Personen bij wie een stoma aangelegd werd, moeten dat steeds bij hun eerste contact met een huisarts of specialist melden. Zelfs wanneer u bij uw eigen huisarts of specialist op consultatie gaat, doet u er goed aan hen telkens wanneer zij medicatie voorschrijven te wijzen op uw specificiteit.
Zij denken er niet altijd aan dat u een stomadrager bent en schrijven soms medicatie voor die bij u hinderlijke neveneffecten kan veroorzaken of gewoon geen enkele uitwerking heeft.
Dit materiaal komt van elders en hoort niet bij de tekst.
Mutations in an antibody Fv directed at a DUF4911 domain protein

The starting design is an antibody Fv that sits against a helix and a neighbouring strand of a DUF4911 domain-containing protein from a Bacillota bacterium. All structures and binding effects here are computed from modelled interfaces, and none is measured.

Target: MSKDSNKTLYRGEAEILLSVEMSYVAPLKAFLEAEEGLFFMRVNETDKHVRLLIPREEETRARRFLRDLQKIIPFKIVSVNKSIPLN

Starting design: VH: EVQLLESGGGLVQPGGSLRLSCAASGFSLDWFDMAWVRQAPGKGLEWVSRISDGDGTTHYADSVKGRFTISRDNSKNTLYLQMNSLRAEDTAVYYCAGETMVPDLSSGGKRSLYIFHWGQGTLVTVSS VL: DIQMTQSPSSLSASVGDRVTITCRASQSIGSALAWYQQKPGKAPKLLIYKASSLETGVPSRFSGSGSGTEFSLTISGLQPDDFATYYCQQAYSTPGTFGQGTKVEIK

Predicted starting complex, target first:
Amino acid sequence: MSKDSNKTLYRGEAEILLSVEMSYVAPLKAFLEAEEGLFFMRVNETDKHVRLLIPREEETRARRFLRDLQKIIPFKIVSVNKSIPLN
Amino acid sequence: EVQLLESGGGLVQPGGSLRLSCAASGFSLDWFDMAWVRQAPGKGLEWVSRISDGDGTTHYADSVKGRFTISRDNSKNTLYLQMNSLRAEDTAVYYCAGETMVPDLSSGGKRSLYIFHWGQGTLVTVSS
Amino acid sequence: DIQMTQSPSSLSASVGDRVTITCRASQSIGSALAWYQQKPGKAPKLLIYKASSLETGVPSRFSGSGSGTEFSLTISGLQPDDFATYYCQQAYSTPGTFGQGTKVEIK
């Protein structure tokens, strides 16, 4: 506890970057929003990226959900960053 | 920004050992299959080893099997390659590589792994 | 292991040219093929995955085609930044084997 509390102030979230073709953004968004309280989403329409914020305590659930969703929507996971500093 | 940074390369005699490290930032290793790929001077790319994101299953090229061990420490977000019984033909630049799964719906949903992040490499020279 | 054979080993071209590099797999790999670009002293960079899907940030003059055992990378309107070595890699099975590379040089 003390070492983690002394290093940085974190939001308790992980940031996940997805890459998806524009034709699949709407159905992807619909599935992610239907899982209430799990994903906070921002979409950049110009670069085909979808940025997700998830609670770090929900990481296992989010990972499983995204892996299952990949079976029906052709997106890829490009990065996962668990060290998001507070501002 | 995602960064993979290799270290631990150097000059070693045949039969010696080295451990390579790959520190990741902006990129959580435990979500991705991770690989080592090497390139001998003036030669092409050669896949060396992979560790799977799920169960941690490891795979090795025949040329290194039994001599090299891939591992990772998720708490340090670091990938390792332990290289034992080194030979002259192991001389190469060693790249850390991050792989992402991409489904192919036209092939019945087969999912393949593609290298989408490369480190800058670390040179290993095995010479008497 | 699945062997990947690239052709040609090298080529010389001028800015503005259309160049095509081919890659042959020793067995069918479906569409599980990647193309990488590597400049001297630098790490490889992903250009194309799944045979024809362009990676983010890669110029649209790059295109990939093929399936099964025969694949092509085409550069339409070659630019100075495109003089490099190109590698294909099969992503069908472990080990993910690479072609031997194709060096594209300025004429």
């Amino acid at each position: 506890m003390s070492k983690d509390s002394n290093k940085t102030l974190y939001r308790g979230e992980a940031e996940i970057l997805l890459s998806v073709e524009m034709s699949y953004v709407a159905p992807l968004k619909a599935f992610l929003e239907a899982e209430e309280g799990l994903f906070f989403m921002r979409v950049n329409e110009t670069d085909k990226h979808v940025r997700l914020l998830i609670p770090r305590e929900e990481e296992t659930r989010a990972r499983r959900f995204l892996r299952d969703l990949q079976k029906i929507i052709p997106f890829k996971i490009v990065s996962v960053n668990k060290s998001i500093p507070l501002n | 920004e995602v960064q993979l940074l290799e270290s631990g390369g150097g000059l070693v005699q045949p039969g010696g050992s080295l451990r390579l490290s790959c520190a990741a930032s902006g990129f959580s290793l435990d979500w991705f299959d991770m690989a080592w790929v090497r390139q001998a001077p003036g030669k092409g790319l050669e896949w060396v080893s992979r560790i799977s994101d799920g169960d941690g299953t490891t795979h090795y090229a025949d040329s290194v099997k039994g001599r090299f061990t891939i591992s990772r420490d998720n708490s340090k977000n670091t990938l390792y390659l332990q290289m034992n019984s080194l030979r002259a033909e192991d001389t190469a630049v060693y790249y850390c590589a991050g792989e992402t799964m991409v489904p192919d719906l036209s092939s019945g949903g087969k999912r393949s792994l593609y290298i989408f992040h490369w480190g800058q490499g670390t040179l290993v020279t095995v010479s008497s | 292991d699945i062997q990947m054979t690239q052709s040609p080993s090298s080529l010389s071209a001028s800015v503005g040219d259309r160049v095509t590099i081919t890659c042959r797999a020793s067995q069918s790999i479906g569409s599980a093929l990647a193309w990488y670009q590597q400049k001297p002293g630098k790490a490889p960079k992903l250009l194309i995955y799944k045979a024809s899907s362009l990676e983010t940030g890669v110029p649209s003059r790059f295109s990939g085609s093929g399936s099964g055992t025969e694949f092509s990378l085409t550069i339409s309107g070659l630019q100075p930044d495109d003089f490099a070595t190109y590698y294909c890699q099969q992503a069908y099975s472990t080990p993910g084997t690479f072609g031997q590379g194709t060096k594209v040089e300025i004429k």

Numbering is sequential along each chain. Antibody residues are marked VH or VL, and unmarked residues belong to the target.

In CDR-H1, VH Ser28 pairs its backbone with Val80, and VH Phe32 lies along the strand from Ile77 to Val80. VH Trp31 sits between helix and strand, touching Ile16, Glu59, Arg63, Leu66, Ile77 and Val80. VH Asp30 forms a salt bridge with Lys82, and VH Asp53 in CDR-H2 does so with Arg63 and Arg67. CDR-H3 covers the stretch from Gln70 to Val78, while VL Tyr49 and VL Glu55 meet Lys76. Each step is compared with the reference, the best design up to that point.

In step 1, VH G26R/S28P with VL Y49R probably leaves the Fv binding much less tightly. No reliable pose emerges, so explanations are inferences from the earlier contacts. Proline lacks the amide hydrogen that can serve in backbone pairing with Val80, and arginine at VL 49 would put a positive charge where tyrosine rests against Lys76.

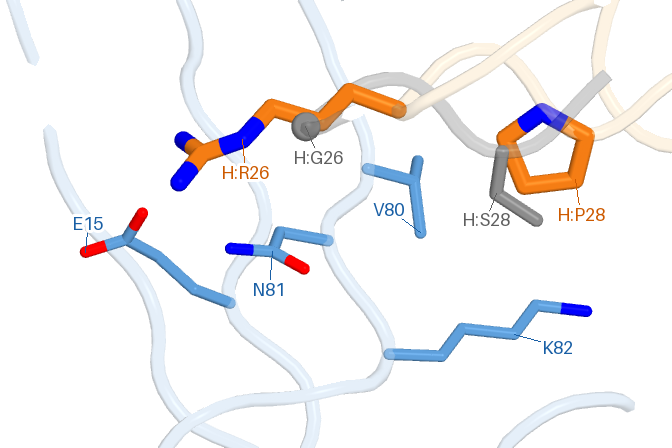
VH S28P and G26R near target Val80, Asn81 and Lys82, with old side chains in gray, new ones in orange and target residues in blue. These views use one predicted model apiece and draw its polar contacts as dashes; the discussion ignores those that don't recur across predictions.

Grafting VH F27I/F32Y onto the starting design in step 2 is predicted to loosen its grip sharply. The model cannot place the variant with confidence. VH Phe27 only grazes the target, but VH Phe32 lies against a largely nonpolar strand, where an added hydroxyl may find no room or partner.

A - Iemand met een ileostoma
1- Geneesmiddelen die u beter vermijdt:
- Laxeermiddelen en stoelgangverdunners
- middelen die het water uit het lichaam verdrijven
- middelen tegen maagzuur: zijn soms laxerend of verwekken constipatie;
wel te nemen met specifiek voorschrift van de huisarts of specialist, eventueel te combineren met laxatief of anti-diarree middel (ook enkel met specifiek voorschrift van huisarts of specialist
2- Geneesmiddelen die zonder uitwerking kunnen blijven:
- tabletten met vertraagde werking (retard preparaten)
- tabletten die specifiek “na” de maag oplossen (enterie coated) - tot poeder vermalen en in capsules innemen.
3- Geneesmiddelen die vervelende nawerkingen geven:
- antibiotica
- vitamines Zij verwekken geur en vooral antibiotica kunnen buikloop veroorzaken.
B - Iemand met een colostoma
1- Op de rechterzijde aangebrachte colostoma
- Zij kunnen dezelfde moeilijkheden hebben als de ileostomadragers
2- Alle andere colostomagevallen
- Met geneesmiddelen zouden zij normaal geen specifieke problemen mogen hebben.